PRESS RELEASE: Dignity For Incarcerated Workers
#cut50 Commends California Senate’s Resolution To Reexamine Equitable Wages for Incarcerated Workers
The Senate concurrent resolution vows to review the pay scale for incarcerated workers in state correctional facilities, in order to benefit rehabilitation and successful reentry
SACRAMENTO, CA, JANUARY 14, 2020 —Today, top criminal justice reformers at #cut50, a program of Dream Corps, join their partners the Anti-Recidivism Coalition (ARC), Legal Services for Prisoners with Children (LSPC) / All of Us or None (AOUON), State Building & Construction Trades Council of California (SBCTCC), Western Center on Law and Poverty (WCLP), Young Women’s Freedom Center, in cosponsoring California Senate Concurrent Resolution (SCR) 69. Authored by Senator Bradford, SCR 69 seeks to express the Legislature’s desire for incarcerated workers to receive fair and just wages during their time working for the Prison Industry Authority (CALPIA), the Division of Juvenile Facilities, and/or the Department of Corrections and Rehabilitation (CDCR). Introduced in Senate today, SCR 69 expresses a need to reexamine pay for incarcerated workers to ensure equitable wages, financial independence, and successful rehabilitation and reentry.
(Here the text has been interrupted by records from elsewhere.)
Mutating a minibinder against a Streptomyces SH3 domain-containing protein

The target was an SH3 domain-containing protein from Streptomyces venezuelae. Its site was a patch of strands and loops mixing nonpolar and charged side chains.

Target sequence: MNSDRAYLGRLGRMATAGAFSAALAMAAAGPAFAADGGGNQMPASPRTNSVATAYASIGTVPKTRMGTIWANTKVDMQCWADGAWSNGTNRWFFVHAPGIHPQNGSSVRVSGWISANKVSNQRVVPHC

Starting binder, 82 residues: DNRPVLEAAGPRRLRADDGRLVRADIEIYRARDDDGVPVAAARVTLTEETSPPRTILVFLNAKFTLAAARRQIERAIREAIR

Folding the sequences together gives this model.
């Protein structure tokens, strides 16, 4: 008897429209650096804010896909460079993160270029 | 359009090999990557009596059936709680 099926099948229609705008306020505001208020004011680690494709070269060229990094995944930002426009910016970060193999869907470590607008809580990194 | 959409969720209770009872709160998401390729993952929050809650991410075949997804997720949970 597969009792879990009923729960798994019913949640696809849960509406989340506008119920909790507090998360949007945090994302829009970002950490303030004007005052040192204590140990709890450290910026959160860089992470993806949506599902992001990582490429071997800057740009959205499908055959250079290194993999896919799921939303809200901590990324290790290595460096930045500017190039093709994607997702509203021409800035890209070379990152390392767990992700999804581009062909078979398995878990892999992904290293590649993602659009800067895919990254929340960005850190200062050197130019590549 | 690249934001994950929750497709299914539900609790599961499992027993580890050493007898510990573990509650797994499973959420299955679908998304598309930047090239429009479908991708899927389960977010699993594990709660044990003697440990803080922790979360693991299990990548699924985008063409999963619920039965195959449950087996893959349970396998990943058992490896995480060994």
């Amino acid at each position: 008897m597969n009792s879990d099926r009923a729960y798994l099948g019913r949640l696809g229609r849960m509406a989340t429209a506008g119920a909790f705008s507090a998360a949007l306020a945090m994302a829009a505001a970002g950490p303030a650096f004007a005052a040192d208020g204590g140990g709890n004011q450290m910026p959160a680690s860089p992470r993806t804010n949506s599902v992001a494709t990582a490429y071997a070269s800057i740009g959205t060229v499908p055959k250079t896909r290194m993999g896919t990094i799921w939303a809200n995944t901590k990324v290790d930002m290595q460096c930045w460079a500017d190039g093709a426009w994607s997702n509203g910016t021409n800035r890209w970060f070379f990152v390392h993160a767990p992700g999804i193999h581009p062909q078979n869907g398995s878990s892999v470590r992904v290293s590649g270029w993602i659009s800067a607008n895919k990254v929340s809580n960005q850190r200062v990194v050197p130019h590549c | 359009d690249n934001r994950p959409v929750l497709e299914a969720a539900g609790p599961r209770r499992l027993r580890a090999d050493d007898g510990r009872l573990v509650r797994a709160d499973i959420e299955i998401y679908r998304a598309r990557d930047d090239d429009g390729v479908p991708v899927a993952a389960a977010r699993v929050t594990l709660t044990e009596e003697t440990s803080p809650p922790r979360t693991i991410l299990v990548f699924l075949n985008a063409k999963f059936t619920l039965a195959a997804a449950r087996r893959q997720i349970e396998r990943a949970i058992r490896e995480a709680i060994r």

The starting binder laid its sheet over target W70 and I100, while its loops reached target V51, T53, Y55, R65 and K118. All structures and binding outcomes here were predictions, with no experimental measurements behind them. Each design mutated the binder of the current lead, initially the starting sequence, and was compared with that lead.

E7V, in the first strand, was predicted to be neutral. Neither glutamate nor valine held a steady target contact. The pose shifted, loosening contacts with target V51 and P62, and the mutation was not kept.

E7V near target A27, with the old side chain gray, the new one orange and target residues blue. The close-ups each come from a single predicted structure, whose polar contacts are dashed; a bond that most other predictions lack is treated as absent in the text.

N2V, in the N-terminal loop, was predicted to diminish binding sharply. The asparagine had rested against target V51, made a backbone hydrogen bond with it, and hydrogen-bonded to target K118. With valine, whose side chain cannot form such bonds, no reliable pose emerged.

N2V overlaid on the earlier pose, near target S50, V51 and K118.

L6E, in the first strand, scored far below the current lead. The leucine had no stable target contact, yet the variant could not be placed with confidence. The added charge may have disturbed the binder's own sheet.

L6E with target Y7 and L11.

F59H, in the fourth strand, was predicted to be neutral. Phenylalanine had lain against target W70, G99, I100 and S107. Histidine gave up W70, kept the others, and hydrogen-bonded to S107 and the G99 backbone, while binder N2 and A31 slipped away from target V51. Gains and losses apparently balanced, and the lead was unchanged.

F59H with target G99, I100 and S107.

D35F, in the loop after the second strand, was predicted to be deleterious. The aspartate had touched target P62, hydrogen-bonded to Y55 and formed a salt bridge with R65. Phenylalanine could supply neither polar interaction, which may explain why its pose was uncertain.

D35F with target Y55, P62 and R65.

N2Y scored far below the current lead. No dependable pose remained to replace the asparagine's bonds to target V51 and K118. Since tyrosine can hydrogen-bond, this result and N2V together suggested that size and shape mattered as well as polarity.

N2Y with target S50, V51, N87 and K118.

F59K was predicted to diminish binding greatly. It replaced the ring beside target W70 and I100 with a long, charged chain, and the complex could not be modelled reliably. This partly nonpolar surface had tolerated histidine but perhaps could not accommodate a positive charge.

Over an estimated 42,000 people work full time while they’re incarcerated in California, earning from $0.08 an hour and, at most, $1.00 an hour. Of those workers, roughly 3,000 work in fire conservation camps making at most $3.90 per day; when in emergency situations, working to fight fires they are, earning $1 an hour – eight percent of what firefights typically earn – while they risk their lives to protect local communities from harm.
“Across California, thousands of incarcerated people work as electricians, carpenters, cooks, and many other skilled positions that are essential to the operations of a state prison,” said Esteban Nunez, #cut50’s State Policy Director. “The current pay scale dehumanizes incarcerated workers by stripping them of the dignity that they should feel after completing a hard day’s work and gives them no opportunities to accumulate wealth to help them face ever-evolving challenges upon reentry. We are encouraged by today’s introduction of SCR 69 and hope that this is the start to a comprehensive and humanizing change to California’s wage system for incarcerated workers. Incarceration does not justify inhumane compensation.”